Fig. 2. Spectral characterizations of W and Cu powders. (a) BF spectra of W powders of various diameters. (b) DF spectra of W powders of various diameters. (c) BF spectra of Cu powders of various diameters. (d) DF spectra of Cu powders of various diameters. The dashed lines indicate the peak position of each band in the spectra. The grey zones in the plots represent the range of WI and CuI bands.

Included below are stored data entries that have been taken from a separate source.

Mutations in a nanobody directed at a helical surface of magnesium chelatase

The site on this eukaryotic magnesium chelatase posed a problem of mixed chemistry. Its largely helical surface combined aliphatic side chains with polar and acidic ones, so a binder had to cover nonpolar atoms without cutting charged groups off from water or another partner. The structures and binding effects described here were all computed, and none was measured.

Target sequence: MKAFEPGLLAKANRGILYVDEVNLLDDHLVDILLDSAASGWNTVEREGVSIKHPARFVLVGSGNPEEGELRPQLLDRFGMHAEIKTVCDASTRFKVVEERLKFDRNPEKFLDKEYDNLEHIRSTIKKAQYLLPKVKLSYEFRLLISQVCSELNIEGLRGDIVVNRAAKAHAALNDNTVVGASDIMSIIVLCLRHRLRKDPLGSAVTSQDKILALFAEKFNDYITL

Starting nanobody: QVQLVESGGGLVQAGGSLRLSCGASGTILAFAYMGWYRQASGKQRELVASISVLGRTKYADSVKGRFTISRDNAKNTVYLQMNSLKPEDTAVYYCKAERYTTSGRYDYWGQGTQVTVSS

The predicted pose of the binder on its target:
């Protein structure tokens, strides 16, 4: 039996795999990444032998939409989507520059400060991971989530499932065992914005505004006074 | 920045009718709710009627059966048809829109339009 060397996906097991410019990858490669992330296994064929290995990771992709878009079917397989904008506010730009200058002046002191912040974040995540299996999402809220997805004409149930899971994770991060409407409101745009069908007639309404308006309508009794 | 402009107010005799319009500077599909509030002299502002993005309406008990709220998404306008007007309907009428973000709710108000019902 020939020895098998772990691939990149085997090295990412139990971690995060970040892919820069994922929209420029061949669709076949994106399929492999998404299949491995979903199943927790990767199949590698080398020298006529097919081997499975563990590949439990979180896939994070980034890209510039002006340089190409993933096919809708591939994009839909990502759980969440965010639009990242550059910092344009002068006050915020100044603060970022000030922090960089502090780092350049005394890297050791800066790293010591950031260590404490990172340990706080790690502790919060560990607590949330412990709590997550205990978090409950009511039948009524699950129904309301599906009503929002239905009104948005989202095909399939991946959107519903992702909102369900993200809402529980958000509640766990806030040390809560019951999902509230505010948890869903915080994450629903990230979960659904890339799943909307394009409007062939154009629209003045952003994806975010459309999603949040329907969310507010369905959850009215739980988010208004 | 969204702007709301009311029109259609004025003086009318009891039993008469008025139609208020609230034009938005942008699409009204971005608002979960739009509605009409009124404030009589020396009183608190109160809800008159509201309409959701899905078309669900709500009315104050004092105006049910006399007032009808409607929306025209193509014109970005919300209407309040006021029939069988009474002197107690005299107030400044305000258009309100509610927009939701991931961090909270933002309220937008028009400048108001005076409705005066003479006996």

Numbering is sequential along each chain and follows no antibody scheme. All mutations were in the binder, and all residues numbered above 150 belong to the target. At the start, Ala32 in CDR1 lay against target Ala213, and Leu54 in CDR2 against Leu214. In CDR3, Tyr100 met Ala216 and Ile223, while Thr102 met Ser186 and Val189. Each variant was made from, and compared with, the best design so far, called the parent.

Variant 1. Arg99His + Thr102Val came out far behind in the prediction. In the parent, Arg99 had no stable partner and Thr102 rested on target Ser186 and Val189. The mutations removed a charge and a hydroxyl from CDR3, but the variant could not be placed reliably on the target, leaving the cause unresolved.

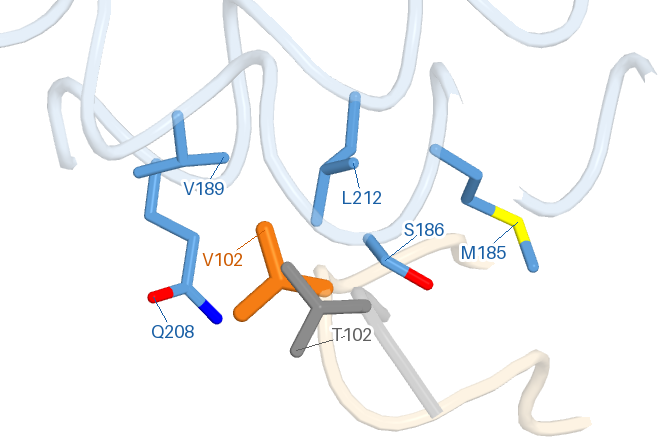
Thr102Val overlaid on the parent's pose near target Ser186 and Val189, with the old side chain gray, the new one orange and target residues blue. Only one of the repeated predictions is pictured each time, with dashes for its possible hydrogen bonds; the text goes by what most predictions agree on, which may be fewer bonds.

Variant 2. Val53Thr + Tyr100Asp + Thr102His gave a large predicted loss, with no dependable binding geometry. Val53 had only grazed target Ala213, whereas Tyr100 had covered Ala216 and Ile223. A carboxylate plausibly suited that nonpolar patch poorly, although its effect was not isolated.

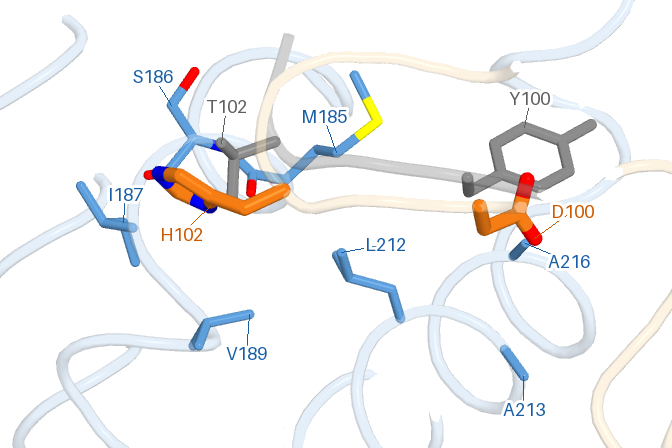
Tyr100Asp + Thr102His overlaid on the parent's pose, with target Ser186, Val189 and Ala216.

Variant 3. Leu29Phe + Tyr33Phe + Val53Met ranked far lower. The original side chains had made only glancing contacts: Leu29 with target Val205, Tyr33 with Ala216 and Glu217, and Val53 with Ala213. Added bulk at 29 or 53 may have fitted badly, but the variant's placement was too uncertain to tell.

Fig. 3. Experimental and simulated spectra of W-Cu composites. (a) Scheme of three potential situations at W-Cu interfaces. (b) BF of a W-Cu sample. (c) DF spectrum of a W-Cu sample. (d) The calculated RN value as a function of experimental W and Cu BF spectra for sample 1. The minimum RN value is marked by the red circle. (e) The calculated RN value as a function of experimental W and Cu DF spectra for sample 1. The minimum RN value is marked by the red circle. (f) The experimental and simulated W-Cu BF spectrum with the minimum RN. (g) The experimental and simulated W-Cu DF spectrum with the minimum RN.

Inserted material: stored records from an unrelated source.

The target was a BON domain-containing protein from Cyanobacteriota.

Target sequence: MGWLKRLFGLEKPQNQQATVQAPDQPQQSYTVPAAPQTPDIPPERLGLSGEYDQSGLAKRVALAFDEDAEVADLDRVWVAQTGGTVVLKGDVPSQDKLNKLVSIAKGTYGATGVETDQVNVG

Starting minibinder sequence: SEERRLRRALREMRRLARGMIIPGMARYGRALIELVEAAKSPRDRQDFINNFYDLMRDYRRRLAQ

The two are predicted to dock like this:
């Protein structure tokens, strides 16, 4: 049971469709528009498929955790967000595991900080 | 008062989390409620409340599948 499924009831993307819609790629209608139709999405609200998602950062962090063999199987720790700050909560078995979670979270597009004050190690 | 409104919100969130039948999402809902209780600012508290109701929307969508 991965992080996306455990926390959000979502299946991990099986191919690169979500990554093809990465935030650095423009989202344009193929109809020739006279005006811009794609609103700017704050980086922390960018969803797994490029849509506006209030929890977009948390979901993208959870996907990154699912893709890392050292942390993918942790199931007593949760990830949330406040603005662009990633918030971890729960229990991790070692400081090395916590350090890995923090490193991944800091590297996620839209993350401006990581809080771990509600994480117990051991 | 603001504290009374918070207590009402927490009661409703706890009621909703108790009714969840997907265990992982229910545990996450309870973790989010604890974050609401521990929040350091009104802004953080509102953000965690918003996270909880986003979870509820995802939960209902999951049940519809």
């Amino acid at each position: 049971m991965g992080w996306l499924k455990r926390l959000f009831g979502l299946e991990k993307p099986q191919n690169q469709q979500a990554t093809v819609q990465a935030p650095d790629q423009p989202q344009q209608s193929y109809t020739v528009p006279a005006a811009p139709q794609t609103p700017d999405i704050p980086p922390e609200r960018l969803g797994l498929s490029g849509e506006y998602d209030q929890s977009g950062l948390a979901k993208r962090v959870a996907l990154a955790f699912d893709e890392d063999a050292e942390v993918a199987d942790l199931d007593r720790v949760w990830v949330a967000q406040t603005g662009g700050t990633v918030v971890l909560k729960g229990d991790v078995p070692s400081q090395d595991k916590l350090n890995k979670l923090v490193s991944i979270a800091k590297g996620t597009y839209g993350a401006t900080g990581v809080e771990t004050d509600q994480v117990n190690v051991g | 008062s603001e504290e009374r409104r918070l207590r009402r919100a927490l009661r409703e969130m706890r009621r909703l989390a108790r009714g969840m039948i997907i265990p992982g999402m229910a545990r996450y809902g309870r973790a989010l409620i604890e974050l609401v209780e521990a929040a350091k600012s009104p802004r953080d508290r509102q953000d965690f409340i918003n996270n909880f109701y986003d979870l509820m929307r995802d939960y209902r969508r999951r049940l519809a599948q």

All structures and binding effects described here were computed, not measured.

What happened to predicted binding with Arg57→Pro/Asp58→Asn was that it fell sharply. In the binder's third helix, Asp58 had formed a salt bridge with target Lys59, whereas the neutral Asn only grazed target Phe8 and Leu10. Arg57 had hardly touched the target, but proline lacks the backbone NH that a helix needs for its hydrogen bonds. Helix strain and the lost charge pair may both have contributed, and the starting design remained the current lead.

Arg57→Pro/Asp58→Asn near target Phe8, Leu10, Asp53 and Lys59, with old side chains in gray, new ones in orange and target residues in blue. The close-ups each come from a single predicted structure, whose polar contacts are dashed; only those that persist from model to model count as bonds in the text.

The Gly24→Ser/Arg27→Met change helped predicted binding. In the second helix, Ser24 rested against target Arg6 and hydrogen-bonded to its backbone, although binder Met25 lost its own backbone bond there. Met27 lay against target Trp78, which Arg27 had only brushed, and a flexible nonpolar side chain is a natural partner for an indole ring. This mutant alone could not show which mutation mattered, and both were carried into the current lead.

Table 1. Critical parameters of a few W-Cu samples from experiments and spectral fittings.

Sample	W diameter (Optical)	W diameter (SEM)	Cu diameter (optical)	Cu diameter (SEM)	W(Actual)	W(Fitted)	Conductivity(% IACS)

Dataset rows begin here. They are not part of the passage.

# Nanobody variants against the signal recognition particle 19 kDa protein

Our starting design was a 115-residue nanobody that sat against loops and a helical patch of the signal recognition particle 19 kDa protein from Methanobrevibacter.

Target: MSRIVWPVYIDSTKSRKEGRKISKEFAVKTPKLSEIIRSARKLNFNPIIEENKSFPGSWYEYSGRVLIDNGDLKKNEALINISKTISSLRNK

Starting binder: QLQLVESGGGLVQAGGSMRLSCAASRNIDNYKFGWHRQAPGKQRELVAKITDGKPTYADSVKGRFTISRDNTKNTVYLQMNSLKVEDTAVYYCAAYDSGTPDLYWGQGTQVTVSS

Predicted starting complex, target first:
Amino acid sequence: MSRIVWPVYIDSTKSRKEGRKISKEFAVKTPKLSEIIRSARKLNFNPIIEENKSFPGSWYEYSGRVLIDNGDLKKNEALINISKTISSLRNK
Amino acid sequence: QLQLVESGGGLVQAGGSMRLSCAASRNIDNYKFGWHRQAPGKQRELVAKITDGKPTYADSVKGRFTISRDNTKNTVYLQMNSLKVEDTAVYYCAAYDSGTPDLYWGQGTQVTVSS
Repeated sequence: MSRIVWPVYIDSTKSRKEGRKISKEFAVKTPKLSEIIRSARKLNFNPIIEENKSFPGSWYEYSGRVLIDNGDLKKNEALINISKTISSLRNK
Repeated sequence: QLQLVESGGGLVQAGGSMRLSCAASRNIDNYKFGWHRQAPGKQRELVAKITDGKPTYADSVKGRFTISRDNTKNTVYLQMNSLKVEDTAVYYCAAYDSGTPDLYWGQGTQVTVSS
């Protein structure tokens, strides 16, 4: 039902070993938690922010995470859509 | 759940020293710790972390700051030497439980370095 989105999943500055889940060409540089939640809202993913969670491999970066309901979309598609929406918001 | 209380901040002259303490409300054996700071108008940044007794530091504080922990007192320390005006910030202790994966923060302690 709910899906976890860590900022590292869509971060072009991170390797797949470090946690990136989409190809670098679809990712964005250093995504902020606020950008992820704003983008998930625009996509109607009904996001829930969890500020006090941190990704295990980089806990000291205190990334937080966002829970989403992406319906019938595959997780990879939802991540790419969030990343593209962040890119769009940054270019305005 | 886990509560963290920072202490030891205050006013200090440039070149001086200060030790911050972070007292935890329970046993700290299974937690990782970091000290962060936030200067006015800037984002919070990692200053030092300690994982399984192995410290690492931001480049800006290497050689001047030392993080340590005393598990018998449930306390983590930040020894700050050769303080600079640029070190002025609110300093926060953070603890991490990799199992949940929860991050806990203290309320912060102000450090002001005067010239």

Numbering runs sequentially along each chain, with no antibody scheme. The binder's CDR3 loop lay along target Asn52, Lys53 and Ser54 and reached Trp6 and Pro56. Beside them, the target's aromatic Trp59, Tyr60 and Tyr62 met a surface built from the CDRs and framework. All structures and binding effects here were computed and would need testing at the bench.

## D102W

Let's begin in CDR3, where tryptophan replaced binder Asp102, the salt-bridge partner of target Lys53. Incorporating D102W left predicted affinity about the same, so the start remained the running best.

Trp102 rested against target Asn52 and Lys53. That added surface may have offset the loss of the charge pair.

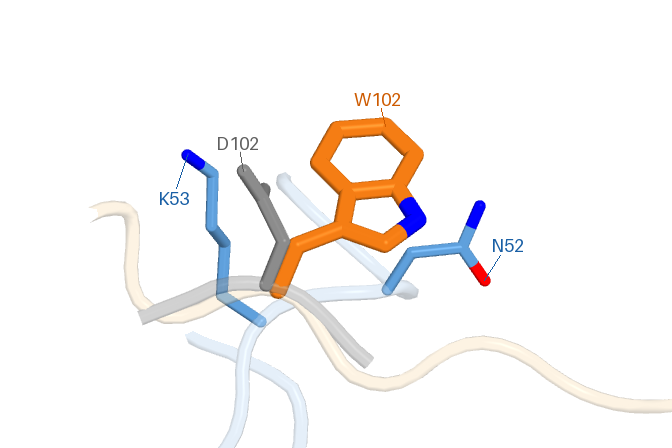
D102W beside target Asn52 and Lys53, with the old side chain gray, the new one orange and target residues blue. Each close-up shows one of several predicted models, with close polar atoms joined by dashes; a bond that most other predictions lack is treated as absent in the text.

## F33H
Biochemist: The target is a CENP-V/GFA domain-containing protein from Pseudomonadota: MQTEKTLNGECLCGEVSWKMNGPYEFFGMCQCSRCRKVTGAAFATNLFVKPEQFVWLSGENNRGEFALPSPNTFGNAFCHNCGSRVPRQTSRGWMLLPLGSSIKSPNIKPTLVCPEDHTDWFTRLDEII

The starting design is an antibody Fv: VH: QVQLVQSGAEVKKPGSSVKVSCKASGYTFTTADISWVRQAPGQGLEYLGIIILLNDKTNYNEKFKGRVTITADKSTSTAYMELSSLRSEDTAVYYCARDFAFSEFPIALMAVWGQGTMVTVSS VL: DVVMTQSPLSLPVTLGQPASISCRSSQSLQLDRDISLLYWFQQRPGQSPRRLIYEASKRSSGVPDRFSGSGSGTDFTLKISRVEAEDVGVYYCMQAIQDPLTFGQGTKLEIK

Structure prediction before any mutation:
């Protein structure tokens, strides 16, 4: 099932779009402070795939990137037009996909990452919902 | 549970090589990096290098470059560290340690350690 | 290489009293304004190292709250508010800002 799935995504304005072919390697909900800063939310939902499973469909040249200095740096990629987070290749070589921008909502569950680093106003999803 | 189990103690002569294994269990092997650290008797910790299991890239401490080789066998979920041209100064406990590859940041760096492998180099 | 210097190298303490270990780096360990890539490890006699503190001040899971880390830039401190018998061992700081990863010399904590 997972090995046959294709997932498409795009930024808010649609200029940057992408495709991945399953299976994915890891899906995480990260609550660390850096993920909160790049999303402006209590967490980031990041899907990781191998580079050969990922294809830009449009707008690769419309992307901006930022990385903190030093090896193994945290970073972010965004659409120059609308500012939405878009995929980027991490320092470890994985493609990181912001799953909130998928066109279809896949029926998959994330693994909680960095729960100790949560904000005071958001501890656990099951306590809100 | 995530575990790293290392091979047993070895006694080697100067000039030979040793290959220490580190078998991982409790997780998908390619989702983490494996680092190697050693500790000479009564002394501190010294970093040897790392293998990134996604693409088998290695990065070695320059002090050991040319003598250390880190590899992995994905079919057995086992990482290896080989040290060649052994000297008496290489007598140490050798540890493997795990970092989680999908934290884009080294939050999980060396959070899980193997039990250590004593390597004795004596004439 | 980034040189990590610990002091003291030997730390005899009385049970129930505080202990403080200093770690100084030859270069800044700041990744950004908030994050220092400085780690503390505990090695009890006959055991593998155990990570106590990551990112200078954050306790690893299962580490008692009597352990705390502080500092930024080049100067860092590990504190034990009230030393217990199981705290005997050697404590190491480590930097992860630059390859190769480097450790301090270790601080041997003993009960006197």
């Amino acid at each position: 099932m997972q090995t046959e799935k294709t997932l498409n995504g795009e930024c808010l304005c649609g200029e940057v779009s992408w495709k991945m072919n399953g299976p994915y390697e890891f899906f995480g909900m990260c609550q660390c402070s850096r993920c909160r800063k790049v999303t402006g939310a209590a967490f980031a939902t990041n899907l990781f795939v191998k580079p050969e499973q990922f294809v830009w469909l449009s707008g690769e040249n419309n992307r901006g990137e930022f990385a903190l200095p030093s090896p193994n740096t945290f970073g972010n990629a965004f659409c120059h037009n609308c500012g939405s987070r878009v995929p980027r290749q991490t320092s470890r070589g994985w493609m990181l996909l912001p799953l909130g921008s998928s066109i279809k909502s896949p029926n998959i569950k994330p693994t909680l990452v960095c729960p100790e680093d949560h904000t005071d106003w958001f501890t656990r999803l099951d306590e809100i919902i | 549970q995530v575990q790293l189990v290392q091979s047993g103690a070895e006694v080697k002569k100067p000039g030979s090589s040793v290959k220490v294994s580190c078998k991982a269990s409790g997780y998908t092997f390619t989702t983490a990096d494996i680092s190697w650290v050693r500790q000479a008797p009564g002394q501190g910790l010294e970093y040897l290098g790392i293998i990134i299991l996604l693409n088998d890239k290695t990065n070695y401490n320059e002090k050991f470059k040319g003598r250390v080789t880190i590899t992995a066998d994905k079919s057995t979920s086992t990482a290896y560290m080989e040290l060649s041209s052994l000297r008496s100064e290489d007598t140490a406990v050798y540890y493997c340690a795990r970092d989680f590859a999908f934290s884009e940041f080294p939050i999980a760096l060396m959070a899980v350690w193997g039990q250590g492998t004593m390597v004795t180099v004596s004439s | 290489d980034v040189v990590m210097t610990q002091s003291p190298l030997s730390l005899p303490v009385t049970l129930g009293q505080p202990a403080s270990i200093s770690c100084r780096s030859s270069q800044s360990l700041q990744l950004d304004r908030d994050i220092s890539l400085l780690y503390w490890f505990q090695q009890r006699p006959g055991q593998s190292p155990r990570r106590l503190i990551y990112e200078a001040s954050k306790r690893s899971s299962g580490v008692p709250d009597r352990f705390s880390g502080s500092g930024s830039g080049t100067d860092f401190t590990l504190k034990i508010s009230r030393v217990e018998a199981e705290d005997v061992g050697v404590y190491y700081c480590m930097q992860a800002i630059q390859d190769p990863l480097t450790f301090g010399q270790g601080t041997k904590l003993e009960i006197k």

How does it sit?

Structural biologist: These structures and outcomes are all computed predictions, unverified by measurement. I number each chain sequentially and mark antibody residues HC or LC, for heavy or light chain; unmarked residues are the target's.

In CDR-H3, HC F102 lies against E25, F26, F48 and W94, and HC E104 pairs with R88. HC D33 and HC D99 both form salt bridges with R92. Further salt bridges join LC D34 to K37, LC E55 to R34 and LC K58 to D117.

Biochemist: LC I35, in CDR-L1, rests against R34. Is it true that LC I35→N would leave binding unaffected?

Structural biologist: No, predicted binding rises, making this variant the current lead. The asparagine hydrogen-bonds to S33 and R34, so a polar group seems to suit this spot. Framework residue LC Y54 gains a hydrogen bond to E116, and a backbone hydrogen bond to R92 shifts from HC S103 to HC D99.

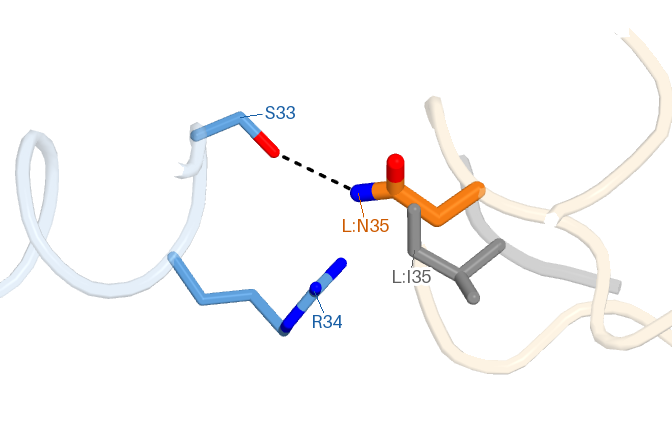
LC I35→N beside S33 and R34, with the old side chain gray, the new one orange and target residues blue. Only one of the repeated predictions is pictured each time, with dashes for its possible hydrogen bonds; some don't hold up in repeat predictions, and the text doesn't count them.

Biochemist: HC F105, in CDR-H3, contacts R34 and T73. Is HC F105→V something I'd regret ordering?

S1	25 µm	170 nm	1 µm	<170 nm	58 at.%	58 at.%	31%
S2	25 µm	800 nm	1 µm	<800 nm	58 at.%	59 at.%	33%
S3	46 µm	2.4 µm	1 µm	<2 µm	58 at.%	57 at.%	32%
S4	25 µm	200 nm	74 µm	<200 nm	45 at.%	46 at.%	43%

Fig. 4. Spectral evidence of interactions between W and Cu. (a) Experimental and simulated DF/BF spectra of W-Cu samples. (b) Time lapse vis-NIR spectra of Cu solution incubated with W powder. (c) DF image of W powders after incubation with Cu(II) solution. (d) Magnified BF images of representative regions containing copper crystals. Scale bars: 10 µm. (e) DF/BF spectra of regions containing copper crystals. The red dashed line is at 527 nm.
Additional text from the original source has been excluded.